En el título está, quizás, la clave de todo el libro. La "caja de los deseos" es en realidad una antigua cámara fotográfica de cajón que "no funciona bien" y que captura imágenes en las que los personajes aparecen retratados en situaciones extraordinarias, desfasadas en el tiempo o directamente fantásticas. Alrededor de esta cámara milagrosa, que dispara "historias del cuarto oscuro", la familia se reúne a discutir los acontecimientos en la vida del padre. Cada uno de los ocho hijos actúa como un biógrafo y ofrece una versión distinta, que completa y al mismo tiempo se opone a la de los otros, aunque las diversas versiones coinciden en un punto: en la obra de Günter Grass, vida y escritura forman un tejido en el que es imposible discernir lo privado de lo público. Y no es fácil seguir el rastro de un padre que fabula todo el tiempo y avanza en zigzag por los ríos desbordados de la ficción.
La caja de los deseos funciona, entonces, como un espejo o un foro cinematográfico. Los personajes son protagonistas y a la vez espectadores de una historia que nunca terminará de contarse. Nada más ni nada menos que sobre eso se discute animadamente, mientras el padre Günter toma notas encerrado en el altillo, como una rata-sirena que se escurre en un murmullo quimérico, una muñeca rota apresada en el vientre de un pez, o un largo cuento de hadas que fluye, con esquirlas de bombas y ráfagas de ametralladoras nazis, desde una Olivetti infatigable. Lo que queda entonces es un rompecabezas, un detritus de huellas y cicatrices en el trasfondo de un discurso, el del padre, que se ha removido de su lugar monolítico para desmitificarse y desnaturalizarse en esa cámara que lo sigue, o intenta seguirlo, sin atraparlo nunca.

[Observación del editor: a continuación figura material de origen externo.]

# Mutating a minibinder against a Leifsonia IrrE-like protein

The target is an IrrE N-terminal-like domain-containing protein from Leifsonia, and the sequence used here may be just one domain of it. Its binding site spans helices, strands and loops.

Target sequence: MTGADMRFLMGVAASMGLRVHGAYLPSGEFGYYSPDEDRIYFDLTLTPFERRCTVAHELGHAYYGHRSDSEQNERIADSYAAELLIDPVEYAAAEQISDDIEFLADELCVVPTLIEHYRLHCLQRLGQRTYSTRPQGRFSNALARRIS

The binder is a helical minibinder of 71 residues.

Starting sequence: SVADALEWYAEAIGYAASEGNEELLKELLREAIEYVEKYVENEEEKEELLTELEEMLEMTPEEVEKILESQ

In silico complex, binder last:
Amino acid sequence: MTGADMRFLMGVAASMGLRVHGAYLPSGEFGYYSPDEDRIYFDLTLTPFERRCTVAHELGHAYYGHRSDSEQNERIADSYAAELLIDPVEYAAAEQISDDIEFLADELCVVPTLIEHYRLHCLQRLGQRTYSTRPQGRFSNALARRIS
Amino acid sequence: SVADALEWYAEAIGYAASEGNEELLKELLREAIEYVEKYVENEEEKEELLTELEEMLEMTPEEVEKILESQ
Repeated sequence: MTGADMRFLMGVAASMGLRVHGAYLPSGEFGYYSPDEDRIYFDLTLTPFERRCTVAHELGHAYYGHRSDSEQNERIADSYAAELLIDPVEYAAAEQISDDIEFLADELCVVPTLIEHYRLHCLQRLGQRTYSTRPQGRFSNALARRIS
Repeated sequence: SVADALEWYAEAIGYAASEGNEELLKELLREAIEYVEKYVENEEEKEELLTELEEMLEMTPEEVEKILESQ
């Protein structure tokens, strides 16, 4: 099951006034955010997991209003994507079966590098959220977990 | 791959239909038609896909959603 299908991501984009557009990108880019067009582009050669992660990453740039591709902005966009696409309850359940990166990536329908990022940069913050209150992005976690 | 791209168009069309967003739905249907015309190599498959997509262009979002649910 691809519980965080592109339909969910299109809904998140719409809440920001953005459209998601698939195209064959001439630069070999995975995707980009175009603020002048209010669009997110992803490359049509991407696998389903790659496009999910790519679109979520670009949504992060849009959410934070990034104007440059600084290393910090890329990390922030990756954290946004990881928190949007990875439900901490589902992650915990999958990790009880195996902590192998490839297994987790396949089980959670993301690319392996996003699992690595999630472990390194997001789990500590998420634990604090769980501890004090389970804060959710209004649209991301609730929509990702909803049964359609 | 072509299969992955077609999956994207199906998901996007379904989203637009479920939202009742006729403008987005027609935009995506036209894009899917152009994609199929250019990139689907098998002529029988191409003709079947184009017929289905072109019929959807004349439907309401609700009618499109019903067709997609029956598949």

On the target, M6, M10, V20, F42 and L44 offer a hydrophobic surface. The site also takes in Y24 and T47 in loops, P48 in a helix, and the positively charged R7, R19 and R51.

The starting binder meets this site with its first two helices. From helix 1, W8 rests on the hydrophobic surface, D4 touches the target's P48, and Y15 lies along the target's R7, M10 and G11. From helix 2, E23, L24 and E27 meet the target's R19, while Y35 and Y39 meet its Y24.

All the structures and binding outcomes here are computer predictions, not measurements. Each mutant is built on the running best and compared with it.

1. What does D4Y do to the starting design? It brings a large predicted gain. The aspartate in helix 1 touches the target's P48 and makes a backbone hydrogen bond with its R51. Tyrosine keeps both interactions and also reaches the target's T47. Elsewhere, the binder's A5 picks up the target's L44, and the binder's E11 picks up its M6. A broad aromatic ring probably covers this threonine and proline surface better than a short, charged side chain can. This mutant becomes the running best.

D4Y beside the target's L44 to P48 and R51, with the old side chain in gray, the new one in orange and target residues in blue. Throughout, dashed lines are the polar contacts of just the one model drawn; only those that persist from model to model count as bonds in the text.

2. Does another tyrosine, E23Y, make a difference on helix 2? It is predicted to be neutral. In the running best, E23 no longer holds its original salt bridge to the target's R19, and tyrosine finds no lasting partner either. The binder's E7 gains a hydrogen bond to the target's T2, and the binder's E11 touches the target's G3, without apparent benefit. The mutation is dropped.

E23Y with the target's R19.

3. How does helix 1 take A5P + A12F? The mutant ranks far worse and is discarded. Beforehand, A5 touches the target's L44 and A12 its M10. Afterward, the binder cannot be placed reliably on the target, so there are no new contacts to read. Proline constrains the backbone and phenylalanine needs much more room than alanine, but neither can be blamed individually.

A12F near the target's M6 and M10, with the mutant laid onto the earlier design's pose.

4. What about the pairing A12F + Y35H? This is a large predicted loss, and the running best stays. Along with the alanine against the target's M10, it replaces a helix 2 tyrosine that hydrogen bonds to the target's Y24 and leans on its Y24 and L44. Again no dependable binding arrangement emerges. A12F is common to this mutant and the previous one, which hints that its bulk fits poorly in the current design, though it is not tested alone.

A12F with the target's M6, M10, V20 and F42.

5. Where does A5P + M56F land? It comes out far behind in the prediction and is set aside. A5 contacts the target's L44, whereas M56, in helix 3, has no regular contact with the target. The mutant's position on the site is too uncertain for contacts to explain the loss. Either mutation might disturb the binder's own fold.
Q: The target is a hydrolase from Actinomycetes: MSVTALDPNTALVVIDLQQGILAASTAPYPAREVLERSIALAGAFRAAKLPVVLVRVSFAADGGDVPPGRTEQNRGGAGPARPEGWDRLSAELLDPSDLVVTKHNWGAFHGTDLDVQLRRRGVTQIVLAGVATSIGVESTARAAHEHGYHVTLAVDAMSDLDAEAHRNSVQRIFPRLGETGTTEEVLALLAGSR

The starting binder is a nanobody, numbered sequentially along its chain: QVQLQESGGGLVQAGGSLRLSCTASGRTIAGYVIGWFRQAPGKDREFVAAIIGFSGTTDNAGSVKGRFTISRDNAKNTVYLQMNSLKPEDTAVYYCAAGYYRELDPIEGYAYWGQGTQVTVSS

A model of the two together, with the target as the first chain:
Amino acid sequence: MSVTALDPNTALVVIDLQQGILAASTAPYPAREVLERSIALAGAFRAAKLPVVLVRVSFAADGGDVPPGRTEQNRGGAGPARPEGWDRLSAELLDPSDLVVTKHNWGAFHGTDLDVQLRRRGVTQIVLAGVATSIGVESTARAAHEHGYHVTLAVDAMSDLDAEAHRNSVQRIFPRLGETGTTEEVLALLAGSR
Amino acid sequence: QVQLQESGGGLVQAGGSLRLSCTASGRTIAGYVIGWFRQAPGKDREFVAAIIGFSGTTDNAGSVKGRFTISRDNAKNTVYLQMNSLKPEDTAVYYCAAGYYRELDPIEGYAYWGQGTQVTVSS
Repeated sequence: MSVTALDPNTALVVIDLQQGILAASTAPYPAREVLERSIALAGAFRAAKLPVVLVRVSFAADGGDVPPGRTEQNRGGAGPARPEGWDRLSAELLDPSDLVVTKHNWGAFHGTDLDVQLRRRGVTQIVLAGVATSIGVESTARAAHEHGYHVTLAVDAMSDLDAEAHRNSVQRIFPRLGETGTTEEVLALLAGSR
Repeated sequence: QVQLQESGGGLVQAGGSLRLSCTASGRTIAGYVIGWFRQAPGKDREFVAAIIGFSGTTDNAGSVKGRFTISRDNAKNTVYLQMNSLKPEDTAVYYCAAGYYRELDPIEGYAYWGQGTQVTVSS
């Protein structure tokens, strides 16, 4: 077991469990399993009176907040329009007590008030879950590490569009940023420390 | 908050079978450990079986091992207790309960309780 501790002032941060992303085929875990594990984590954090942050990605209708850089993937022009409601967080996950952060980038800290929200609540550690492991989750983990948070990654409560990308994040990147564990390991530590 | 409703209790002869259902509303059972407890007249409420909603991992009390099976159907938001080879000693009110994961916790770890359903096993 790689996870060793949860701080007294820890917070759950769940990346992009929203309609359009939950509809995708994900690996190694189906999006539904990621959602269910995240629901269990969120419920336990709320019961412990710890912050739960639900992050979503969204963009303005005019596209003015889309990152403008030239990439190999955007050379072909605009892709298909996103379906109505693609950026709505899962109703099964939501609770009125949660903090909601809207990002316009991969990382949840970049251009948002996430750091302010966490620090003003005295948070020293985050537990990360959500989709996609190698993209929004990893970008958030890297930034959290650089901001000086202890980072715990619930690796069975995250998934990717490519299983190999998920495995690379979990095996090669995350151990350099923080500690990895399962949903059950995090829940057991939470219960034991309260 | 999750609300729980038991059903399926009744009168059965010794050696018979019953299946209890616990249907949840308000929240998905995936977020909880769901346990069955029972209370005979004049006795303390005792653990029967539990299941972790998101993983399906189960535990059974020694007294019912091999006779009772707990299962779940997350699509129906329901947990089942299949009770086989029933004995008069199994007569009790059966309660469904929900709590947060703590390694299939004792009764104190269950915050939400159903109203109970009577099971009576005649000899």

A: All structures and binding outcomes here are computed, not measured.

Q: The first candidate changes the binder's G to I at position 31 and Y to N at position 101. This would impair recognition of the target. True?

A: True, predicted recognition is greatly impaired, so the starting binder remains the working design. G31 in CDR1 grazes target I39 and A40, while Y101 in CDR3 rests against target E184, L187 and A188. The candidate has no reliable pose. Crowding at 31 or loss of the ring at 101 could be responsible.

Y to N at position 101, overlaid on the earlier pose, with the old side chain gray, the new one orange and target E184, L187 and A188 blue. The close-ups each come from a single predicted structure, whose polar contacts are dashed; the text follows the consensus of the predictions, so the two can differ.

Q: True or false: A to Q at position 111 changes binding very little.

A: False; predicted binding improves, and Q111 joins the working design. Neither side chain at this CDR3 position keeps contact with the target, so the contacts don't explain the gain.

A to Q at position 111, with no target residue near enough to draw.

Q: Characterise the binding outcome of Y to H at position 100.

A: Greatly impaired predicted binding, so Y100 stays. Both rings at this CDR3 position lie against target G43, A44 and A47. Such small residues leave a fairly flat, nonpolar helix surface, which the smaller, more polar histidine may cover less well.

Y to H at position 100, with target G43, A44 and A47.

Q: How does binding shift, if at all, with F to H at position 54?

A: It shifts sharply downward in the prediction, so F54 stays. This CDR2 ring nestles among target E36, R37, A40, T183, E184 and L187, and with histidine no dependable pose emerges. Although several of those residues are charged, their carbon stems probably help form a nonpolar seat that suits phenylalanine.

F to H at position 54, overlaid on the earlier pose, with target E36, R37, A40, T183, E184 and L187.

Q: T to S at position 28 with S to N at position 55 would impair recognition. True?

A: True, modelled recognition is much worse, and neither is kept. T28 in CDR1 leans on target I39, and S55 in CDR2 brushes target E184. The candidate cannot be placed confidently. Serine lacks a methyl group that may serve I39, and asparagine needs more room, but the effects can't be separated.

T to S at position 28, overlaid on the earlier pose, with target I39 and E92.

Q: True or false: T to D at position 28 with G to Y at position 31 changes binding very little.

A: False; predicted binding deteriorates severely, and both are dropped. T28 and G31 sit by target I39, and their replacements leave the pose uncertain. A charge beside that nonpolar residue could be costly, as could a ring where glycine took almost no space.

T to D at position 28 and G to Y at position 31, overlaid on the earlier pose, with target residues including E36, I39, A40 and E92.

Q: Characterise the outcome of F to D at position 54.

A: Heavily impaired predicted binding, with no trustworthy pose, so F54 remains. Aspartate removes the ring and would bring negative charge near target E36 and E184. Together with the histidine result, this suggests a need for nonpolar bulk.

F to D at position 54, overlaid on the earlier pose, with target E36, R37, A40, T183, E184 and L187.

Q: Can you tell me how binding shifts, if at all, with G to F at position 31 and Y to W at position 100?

Siempre y cuando consiga sortear las dificultades de una traducción que por momentos se empantana, (los muchos "papuchis", "tontorrones" y "fuertotes" que acribillan el texto, por no mencionar otras rarezas como "carrusel de cadenas" por "hamaca" o expresiones de un coloquialismo inefable como "en algo así no cree ni quisque"), el lector podrá encontrar en La caja de los deseos esa típica habilidad de la narrativa de Grass para desplazarse, sin mayores sobresaltos, del realismo a la fantasía picaresca, y de la comedia a la tragedia, en un relato polifónico que aborda la paternidad desde un punto de vista que nunca resulta solemne o trillado.